After counting the lines below that hold the word "forward", reply with the count and nothing else.

———

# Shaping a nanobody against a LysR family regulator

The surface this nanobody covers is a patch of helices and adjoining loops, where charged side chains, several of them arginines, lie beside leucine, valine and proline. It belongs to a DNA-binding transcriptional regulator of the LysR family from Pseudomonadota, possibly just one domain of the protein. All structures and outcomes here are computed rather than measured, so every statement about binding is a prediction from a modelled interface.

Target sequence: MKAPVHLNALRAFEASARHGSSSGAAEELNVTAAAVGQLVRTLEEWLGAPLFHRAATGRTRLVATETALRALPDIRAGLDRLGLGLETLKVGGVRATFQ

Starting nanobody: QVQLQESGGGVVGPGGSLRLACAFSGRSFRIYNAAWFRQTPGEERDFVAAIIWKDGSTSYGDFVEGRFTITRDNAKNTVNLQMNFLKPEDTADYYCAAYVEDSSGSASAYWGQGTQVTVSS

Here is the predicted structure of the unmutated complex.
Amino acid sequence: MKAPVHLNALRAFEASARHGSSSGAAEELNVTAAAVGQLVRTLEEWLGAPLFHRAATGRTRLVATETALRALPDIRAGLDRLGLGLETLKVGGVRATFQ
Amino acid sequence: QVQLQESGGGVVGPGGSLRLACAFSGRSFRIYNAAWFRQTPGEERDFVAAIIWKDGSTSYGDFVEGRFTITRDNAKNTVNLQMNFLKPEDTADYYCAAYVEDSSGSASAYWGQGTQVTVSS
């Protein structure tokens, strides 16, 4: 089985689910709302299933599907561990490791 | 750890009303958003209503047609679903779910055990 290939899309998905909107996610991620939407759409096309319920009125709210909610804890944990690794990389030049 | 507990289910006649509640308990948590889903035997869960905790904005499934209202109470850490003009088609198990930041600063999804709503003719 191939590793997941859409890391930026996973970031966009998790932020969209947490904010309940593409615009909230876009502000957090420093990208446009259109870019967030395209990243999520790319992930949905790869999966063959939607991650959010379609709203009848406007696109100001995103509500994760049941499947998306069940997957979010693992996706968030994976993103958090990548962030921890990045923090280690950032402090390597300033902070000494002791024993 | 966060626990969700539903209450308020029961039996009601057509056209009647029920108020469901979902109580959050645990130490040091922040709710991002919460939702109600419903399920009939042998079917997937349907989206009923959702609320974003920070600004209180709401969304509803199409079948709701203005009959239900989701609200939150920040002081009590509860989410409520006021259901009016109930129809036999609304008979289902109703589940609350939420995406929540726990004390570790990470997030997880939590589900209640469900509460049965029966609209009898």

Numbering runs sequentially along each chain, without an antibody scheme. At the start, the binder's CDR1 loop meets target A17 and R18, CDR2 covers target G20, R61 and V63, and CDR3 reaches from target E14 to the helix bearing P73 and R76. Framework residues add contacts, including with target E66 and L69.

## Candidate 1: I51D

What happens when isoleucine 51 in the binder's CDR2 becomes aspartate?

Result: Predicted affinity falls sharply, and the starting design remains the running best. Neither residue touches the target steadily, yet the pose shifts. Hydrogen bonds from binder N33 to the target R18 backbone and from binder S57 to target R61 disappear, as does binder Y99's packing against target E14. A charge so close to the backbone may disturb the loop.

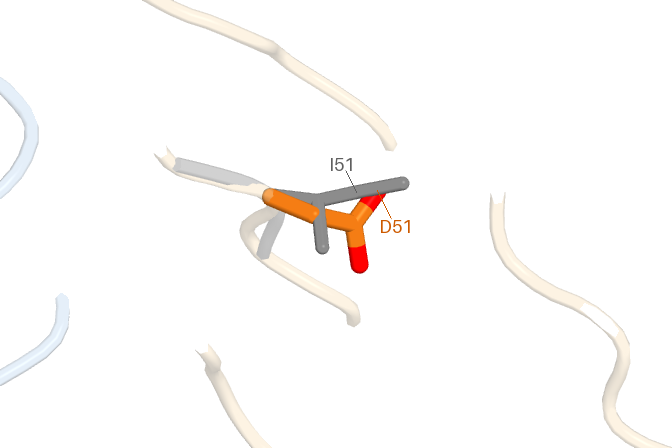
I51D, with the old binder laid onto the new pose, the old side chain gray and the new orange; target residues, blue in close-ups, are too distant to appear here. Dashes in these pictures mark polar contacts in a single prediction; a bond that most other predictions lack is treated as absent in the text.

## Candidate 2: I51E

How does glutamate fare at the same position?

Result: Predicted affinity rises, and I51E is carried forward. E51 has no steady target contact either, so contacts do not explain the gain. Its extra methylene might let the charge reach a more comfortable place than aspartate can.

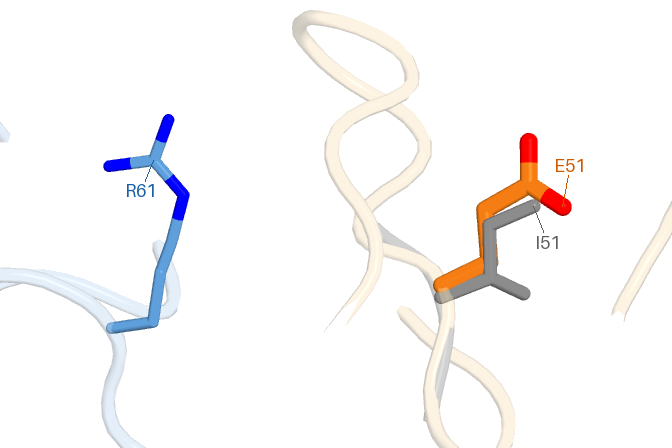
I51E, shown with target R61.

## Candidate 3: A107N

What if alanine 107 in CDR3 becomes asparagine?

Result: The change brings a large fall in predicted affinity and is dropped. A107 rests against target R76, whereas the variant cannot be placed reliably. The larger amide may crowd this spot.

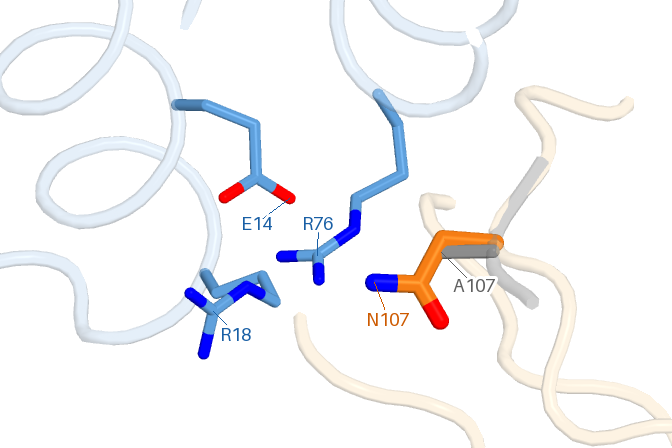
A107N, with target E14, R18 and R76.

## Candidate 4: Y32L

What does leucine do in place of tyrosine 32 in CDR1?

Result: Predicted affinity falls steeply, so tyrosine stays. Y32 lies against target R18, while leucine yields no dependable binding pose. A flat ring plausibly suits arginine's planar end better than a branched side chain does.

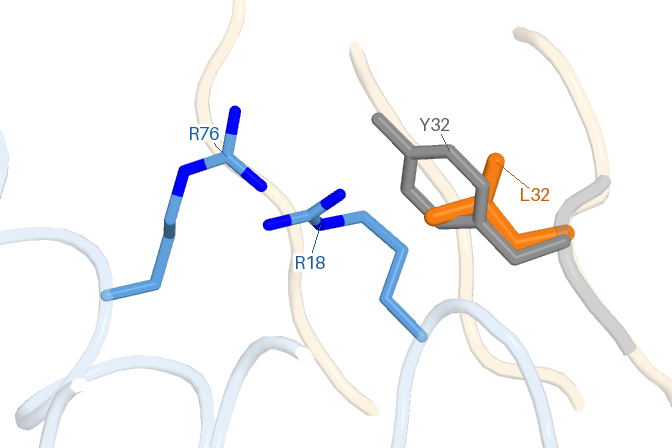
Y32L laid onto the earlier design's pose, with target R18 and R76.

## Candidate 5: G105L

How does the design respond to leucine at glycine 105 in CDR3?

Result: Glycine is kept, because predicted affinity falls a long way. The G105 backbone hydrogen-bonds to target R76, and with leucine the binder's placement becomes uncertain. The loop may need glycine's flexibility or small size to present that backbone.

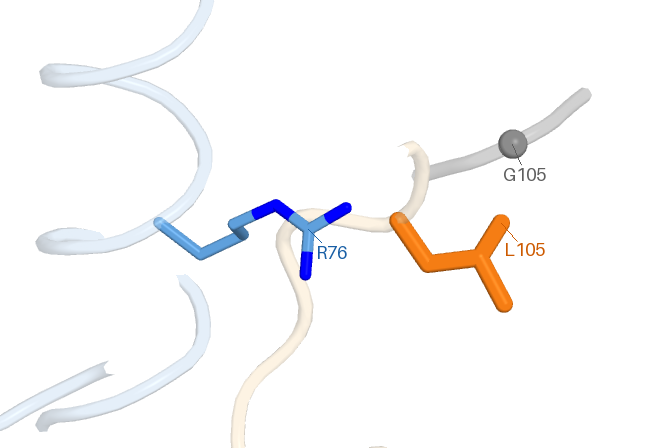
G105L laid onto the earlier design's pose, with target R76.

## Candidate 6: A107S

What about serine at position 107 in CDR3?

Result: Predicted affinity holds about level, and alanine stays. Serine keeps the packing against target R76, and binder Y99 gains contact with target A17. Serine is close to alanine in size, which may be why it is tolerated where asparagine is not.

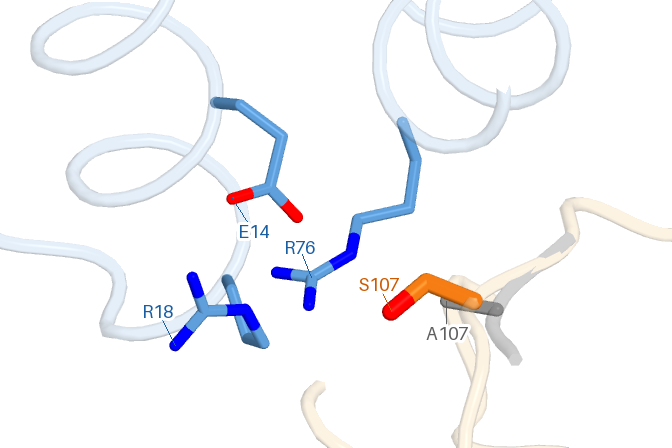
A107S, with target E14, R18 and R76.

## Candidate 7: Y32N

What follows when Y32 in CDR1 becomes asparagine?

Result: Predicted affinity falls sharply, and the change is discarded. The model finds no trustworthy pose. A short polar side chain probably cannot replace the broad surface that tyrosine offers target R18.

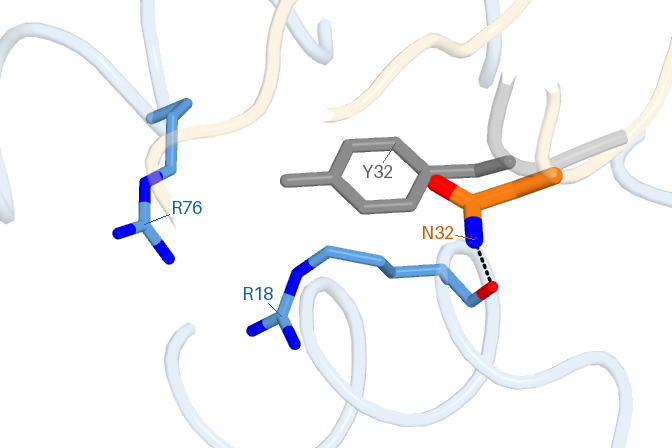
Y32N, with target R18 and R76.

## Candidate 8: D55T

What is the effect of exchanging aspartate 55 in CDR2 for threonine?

———

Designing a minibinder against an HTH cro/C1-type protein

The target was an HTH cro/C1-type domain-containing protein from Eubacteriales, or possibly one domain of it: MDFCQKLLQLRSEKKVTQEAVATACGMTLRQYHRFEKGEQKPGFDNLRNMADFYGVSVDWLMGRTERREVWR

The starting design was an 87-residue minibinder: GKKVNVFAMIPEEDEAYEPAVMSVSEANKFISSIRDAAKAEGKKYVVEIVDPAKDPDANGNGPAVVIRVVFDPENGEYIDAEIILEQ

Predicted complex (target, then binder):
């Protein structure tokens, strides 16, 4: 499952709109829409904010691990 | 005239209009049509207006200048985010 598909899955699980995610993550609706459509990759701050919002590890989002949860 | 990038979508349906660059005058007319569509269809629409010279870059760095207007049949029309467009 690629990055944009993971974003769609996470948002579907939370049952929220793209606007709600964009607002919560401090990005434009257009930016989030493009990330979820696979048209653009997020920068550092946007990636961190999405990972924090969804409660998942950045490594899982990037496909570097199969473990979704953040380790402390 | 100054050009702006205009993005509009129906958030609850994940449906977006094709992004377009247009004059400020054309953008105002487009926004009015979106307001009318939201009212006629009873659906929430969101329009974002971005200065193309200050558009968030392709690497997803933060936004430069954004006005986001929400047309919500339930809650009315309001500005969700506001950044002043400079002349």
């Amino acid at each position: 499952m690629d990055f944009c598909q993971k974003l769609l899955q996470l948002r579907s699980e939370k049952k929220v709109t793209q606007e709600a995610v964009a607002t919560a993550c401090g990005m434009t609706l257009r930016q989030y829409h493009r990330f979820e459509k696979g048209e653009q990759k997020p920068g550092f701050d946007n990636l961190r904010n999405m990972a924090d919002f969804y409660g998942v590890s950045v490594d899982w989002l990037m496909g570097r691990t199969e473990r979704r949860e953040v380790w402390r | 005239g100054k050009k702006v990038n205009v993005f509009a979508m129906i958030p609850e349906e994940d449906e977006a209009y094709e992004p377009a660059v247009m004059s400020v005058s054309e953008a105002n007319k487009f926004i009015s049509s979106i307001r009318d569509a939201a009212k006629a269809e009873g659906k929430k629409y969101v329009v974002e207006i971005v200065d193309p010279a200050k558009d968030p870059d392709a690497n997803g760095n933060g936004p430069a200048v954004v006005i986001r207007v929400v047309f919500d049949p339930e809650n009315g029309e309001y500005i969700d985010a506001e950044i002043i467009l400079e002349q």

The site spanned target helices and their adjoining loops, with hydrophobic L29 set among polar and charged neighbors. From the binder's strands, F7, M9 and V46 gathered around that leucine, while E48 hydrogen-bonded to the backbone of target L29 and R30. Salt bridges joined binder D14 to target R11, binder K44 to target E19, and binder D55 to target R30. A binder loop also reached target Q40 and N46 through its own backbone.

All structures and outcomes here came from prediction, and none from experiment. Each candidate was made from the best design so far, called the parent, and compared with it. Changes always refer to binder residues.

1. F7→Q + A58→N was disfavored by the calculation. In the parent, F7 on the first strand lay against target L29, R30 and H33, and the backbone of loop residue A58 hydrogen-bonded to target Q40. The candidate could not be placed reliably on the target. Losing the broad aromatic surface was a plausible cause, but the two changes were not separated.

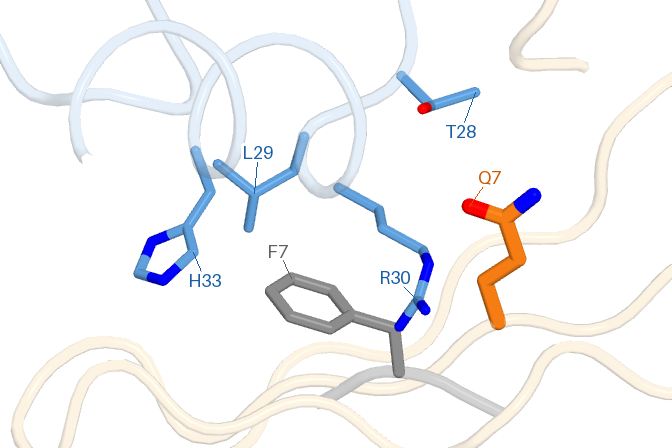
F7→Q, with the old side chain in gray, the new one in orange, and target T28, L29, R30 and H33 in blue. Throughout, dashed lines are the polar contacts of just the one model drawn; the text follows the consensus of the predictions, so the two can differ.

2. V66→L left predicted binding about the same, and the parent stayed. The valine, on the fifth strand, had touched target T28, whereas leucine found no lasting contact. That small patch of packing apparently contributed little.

———

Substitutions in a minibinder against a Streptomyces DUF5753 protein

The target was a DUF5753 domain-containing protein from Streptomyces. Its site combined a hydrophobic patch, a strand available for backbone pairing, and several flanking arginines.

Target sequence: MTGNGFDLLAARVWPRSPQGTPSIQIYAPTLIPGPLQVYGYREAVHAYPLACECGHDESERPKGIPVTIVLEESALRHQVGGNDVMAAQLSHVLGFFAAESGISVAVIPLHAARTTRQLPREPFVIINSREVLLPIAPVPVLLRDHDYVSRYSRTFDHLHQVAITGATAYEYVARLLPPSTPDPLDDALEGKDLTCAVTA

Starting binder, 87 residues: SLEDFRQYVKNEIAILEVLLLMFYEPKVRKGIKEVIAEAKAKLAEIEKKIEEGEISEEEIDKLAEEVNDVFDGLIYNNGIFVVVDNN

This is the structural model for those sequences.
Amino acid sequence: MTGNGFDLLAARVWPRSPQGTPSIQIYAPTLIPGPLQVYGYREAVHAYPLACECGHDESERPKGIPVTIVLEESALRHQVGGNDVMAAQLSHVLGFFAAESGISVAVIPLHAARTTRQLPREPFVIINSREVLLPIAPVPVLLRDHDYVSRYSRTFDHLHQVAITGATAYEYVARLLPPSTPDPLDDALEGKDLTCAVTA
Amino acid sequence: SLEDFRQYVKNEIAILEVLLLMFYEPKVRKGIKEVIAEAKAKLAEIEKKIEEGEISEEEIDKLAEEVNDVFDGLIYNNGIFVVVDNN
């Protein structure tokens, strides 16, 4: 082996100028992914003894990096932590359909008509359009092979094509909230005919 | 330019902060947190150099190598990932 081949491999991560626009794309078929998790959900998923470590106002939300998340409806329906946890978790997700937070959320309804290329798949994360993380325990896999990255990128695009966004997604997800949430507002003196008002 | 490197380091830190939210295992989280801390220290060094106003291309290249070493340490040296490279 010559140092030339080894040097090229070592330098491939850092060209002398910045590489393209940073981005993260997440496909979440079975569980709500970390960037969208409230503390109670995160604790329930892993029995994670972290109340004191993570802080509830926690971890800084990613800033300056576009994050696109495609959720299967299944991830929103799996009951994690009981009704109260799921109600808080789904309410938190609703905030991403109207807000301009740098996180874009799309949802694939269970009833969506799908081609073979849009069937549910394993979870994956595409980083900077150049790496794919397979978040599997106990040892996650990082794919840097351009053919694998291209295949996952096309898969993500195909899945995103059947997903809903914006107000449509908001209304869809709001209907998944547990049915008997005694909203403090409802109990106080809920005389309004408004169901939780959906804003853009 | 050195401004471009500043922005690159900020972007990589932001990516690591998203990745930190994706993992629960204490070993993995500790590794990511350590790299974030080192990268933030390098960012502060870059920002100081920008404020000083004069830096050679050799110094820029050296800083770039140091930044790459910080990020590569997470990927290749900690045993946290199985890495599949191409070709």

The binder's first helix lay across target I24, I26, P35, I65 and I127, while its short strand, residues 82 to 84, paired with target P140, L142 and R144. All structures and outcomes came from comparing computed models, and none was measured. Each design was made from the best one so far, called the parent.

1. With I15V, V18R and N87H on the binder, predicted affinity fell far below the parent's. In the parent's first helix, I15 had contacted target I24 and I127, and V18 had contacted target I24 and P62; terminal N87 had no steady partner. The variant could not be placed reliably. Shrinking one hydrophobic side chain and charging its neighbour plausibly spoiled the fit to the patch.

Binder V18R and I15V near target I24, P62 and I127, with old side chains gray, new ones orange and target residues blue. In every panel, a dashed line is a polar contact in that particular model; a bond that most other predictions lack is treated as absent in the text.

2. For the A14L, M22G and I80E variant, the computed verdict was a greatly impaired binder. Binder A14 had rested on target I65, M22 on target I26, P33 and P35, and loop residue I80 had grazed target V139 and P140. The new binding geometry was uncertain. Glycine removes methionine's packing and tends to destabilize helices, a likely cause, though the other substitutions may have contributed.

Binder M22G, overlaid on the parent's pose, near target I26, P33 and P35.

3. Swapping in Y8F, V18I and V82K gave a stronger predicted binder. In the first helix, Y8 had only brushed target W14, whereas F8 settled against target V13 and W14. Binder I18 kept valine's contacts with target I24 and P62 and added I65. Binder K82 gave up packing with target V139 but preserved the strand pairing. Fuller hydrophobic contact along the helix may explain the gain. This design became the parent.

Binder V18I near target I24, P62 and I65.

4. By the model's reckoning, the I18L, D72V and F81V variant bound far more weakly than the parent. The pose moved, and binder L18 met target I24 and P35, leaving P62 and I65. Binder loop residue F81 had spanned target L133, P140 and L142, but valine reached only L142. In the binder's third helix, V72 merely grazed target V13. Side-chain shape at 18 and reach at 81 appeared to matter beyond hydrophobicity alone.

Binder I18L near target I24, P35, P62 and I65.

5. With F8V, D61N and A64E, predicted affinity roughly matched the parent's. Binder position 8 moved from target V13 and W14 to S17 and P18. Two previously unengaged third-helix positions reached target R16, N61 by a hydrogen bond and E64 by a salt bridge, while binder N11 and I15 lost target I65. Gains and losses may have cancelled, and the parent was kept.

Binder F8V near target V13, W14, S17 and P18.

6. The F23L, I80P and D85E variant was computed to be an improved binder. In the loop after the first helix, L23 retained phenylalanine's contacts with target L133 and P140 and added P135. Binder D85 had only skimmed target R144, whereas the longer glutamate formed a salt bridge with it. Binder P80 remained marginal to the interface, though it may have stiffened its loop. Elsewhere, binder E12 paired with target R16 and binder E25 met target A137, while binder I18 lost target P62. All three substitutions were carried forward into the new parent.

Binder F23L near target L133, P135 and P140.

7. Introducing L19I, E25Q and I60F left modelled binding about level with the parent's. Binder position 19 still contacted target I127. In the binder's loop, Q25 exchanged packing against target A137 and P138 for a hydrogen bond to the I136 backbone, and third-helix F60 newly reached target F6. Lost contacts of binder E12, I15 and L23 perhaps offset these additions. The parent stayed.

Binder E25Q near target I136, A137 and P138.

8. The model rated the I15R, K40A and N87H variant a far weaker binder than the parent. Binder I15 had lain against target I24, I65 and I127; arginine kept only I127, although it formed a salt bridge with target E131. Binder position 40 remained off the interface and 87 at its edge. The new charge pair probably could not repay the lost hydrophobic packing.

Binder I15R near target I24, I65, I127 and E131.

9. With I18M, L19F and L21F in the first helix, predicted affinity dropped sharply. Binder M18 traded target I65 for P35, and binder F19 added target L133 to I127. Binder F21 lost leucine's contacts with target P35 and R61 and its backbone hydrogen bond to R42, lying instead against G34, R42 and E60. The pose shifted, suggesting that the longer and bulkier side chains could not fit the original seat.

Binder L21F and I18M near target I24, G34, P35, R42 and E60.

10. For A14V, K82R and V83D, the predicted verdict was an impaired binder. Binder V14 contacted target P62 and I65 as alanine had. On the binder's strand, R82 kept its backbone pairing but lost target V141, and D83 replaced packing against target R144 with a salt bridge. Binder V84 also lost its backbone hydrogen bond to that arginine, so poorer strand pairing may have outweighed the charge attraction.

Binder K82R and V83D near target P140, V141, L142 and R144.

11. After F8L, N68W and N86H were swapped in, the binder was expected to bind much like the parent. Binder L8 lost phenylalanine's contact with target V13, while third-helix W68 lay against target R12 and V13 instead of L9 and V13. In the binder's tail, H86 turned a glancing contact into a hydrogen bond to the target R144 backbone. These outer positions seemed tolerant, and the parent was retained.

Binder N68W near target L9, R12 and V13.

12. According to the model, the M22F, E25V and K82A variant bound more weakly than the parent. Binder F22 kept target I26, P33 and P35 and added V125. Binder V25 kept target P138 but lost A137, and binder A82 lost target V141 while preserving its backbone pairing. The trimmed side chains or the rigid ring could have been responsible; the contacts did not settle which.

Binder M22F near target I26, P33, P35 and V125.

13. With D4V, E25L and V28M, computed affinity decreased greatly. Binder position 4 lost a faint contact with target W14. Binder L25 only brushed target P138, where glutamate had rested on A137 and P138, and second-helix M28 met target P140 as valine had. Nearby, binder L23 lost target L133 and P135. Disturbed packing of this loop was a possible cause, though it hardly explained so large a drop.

———

Exercise output:
2